Tagged: Twitter

On Matt Harvey’s Twitter-Gate

Note: I’m sorry for playing into the overuse of “____-gate” for the title of a scandal.

Matt Harvey caused trouble for himself and for the Mets today by tweeting out a photograph of himself in a hospital bed — giving the middle finger. Plenty of sportswriters, reporters, social media strategists and fans are asking why Harvey would do this. But the real question is: why the heck do we care?

Yes, Matt Harvey is a famous and talented athlete with a large following. Yes, children idolize him. Yes, it would be nice for him to be a “proper role model,” but the belief that all athletes should subscribe to the Derek Jeter strategy of ultra-saccharine, say-nothing, vagueness is silly. If every athlete answered every question with “I just try to give 110 percent” and “it’s good for us to get the win” and constantly called their owners and coaches by their last name, we fans would get bored. If Harvey was Derek Jeter-lite, Mets fans would find a way to criticize that. “We don’t want to just imitate the Yankees,” they would say.

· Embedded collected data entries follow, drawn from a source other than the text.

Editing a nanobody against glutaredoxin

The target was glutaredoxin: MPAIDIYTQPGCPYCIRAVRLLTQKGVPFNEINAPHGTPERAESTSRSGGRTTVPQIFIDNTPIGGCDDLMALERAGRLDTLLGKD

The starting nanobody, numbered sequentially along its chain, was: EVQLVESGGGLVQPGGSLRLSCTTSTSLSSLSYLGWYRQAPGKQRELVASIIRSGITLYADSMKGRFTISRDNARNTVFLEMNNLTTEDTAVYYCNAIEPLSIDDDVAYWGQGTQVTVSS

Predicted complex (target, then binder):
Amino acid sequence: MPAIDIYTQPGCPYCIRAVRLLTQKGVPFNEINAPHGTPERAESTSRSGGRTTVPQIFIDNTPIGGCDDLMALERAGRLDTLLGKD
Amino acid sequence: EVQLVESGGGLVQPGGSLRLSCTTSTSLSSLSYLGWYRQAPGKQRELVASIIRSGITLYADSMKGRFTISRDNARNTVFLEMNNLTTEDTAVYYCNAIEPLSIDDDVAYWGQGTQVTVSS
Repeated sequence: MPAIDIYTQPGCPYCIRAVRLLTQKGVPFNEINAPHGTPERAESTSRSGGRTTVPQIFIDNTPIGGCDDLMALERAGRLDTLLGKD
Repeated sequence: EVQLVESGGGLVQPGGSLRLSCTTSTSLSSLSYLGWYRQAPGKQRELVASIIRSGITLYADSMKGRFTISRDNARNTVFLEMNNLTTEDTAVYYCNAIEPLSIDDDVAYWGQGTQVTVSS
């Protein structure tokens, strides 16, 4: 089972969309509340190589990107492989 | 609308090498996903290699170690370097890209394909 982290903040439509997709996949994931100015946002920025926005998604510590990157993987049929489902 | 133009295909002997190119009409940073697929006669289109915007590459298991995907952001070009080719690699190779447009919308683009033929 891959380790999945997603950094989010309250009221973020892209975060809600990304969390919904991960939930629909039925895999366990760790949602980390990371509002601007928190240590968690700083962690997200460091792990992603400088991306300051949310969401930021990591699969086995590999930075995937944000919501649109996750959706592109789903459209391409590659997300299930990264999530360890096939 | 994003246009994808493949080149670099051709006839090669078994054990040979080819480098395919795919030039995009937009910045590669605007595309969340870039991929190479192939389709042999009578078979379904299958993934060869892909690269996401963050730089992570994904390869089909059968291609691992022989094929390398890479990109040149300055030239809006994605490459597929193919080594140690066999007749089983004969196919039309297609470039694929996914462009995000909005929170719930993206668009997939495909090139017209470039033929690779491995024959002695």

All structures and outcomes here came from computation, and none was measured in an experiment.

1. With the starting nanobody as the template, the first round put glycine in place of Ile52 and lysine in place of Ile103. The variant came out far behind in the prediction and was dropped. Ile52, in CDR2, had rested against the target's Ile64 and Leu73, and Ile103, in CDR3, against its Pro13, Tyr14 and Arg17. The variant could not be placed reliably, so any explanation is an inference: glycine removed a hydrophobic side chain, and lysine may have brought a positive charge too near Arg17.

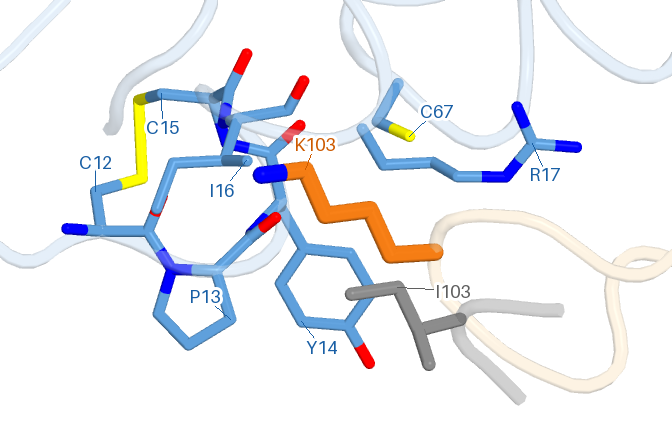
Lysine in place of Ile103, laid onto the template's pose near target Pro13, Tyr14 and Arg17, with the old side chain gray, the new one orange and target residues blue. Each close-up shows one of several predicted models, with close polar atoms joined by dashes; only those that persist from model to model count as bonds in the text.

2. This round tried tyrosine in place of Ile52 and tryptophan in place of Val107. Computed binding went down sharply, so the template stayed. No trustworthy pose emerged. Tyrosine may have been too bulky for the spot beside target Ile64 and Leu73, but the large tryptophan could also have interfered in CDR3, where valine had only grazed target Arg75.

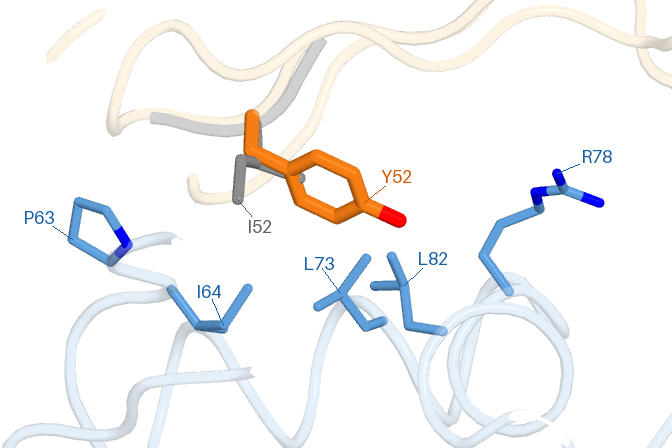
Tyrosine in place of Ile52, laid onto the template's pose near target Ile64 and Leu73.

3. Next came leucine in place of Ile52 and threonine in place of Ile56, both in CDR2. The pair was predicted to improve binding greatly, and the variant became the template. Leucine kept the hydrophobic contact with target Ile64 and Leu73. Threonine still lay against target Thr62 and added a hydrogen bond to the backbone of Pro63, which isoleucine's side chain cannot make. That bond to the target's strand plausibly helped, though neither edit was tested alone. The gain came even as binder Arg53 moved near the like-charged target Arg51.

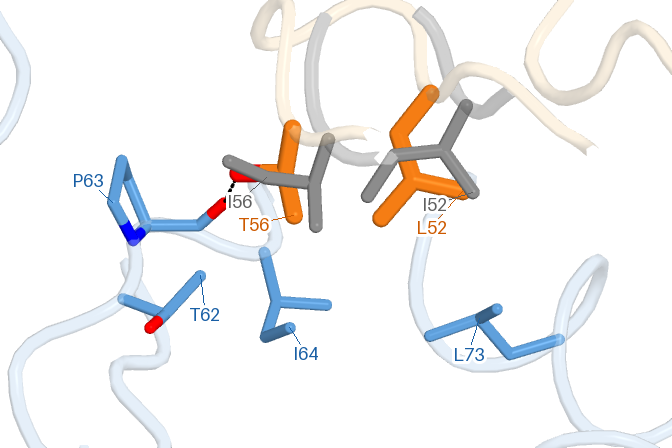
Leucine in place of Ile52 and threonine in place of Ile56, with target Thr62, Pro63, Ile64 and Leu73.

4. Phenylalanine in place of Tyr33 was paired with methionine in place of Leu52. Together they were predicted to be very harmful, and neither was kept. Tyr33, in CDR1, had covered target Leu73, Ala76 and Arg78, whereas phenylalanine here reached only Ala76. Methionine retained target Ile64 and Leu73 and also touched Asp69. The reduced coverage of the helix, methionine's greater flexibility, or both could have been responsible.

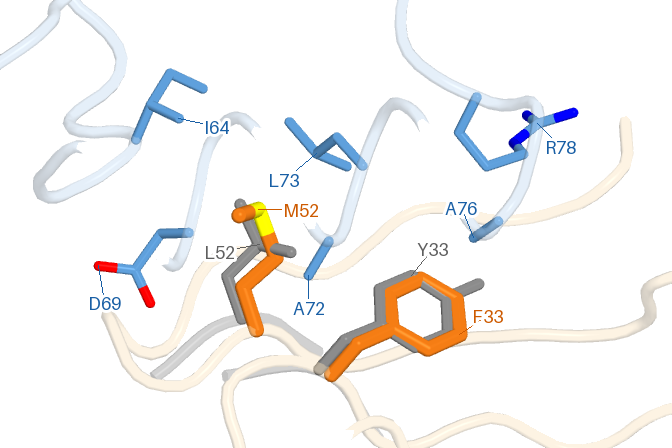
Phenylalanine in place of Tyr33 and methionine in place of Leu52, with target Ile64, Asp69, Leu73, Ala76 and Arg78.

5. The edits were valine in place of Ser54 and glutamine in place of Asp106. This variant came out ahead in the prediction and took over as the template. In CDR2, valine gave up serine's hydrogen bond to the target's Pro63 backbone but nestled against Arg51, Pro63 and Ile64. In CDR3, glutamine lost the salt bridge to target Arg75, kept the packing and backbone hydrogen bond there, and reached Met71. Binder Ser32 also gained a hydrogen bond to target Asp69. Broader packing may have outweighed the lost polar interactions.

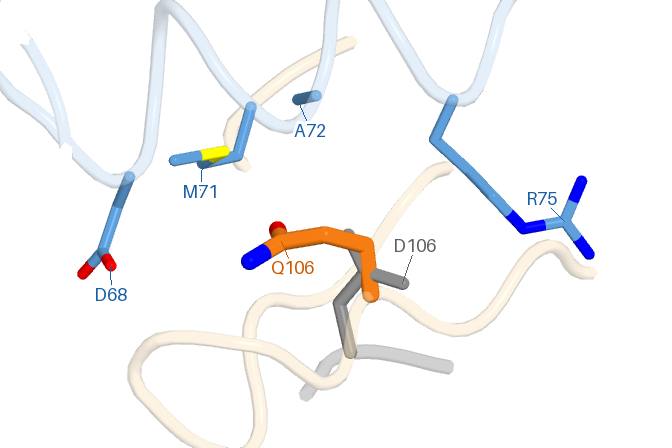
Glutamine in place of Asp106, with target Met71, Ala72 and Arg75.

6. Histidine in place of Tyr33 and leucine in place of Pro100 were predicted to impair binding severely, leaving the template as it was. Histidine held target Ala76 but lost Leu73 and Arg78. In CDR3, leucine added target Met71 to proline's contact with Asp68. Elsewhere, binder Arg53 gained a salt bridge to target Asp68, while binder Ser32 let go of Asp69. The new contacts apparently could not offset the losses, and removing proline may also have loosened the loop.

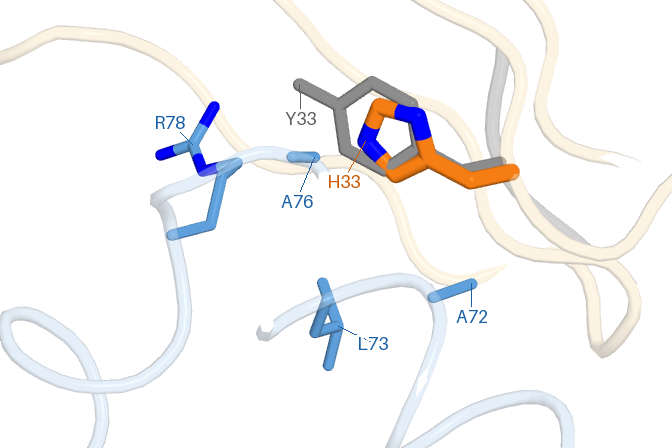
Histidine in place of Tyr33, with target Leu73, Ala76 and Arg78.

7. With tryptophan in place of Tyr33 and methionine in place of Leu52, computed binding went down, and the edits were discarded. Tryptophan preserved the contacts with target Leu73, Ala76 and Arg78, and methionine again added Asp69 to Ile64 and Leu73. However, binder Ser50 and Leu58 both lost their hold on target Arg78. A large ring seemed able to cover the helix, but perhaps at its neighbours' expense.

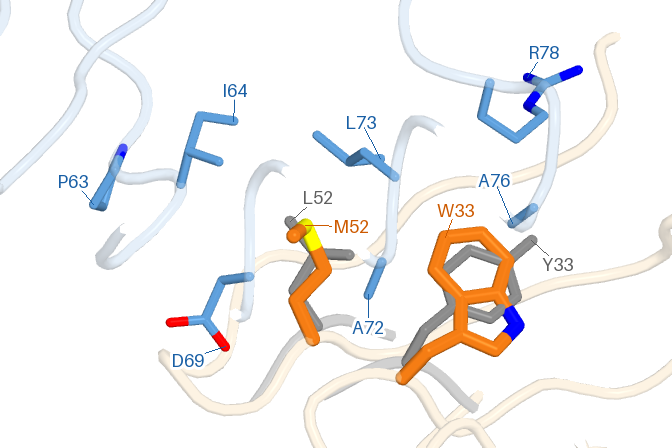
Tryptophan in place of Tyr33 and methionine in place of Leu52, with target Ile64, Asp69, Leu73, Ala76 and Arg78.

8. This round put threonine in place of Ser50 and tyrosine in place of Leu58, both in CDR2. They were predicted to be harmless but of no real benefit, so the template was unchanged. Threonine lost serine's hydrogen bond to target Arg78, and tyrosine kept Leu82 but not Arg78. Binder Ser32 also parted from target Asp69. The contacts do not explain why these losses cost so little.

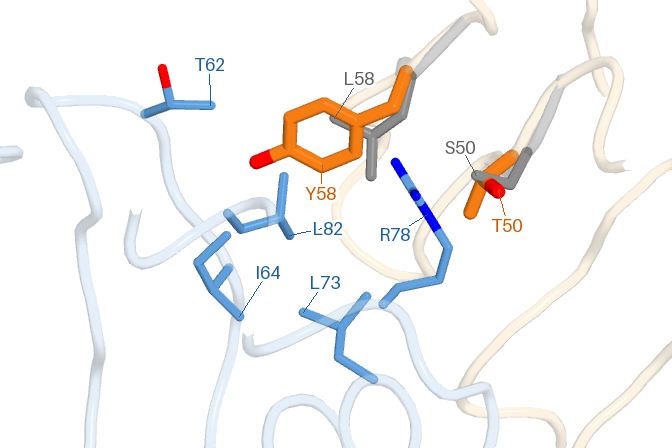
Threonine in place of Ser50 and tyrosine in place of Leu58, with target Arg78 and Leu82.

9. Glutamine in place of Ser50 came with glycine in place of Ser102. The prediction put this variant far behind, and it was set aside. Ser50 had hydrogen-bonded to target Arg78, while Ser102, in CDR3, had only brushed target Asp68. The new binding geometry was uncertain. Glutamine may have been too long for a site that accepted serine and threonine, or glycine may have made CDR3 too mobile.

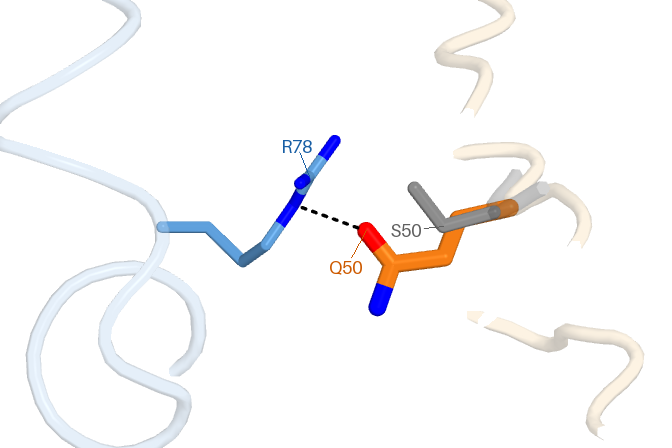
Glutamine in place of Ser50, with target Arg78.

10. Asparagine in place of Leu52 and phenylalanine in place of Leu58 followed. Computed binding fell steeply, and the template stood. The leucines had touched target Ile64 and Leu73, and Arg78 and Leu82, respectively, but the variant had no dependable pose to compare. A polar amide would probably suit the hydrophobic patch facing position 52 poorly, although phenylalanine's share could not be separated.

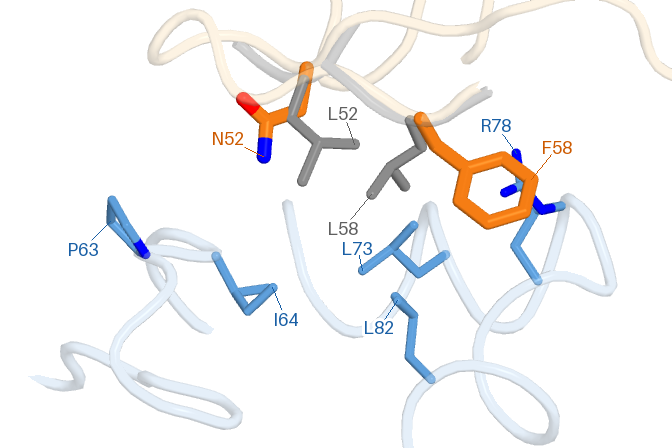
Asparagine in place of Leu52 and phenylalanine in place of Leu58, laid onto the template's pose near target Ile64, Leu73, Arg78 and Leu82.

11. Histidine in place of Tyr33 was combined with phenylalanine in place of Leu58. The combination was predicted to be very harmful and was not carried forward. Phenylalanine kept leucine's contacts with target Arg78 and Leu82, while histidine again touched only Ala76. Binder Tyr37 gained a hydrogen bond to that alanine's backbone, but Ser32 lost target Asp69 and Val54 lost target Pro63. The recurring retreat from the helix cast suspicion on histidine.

I understand the criticism. Harvey putting out a photograph of what many people consider a supremely vulgar hand gesture is — one might argue — the wrong thing to do for any celebrity. But let’s recall that Harvey is a 25-year-old man who wants to pitch in the city that never sleeps. He may take advantage of his “celebrity,” but let’s remember that he didn’t ask for it. That is a key point.

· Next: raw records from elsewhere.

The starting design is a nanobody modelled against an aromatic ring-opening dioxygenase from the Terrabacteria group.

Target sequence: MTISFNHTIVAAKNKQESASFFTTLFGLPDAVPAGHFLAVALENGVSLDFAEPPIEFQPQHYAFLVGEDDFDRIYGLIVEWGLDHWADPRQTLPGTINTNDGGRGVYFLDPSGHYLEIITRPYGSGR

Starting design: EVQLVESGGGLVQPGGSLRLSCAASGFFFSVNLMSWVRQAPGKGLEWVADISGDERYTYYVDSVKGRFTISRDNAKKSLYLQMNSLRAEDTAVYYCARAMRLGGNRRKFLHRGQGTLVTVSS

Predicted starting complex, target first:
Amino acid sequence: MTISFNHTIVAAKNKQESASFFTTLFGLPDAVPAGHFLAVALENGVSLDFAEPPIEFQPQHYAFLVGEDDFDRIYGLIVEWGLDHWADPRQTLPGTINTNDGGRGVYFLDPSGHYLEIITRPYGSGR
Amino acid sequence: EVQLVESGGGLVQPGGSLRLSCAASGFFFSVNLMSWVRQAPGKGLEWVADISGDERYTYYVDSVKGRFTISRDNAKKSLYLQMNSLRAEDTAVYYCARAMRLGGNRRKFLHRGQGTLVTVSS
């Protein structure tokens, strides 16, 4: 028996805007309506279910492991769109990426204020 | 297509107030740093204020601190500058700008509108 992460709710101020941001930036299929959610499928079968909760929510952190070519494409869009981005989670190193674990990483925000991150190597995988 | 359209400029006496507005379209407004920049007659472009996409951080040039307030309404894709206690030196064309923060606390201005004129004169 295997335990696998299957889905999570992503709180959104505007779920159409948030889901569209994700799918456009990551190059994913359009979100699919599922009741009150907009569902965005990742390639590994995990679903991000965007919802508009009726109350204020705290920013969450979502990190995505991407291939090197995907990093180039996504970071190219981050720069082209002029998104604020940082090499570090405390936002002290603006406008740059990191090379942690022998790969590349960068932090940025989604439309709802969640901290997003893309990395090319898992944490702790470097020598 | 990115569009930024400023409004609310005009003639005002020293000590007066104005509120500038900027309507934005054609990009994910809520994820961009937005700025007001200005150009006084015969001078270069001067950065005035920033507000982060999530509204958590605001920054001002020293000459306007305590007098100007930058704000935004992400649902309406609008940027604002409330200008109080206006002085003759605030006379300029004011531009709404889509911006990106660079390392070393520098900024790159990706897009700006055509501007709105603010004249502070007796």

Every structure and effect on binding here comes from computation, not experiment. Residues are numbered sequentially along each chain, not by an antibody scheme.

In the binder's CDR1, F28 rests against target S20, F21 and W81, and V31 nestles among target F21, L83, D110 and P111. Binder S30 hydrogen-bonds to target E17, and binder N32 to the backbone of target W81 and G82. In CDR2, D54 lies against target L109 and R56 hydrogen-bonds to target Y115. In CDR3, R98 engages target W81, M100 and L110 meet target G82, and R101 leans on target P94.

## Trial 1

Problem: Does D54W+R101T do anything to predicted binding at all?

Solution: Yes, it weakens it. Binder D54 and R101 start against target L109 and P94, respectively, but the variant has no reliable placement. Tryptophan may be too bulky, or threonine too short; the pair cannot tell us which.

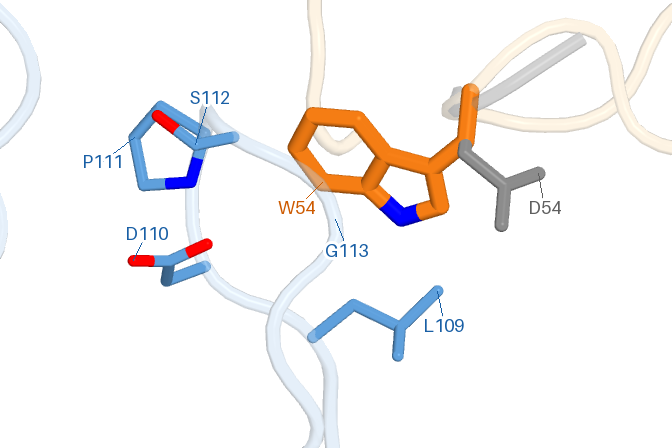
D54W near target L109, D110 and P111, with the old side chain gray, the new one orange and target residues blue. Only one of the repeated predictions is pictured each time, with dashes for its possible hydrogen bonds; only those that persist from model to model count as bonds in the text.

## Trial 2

It’s easy to pick up this “story” and to shame Harvey for making an “immature decision,” or for being “inappropriate.” But the truth is, he doesn’t have any responsibility to the fans or the media. His responsibilities lie solely with himself and his organization. The only expectations he needs to meet are those that involve rehab, and one day, pitching again.

That’s why it’s unfortunate that Harvey opted to delete his Twitter account. Because while his wasn’t the funniest, most insightful or most unique athlete Twitter, it did provide his followers with a glimpse into his personality, his life as a star athlete. It was honest. Now, I imagine the pressure on Harvey to be vague, boring and saccharine will only increase. If he ever returns to Twitter, I’d expect his account to be even less honest, to hide his personality and emit a facade that more closely meets the ridiculous and pointless expectations that many people apparently have for him.

Matt Harvey didn’t need to apologize for his tweet. The Mets reportedly asked him to delete the image. He should have done whatever the team asked. But he could have simultaneously owned that image. He could have owned that decision. He could have owned the fact that he, unlikely any number of athletes, does and says the things he does because he feels like it. He could have proved to the public that his public persona is the real him, and not the perfectly-crafted facade that many athletes use.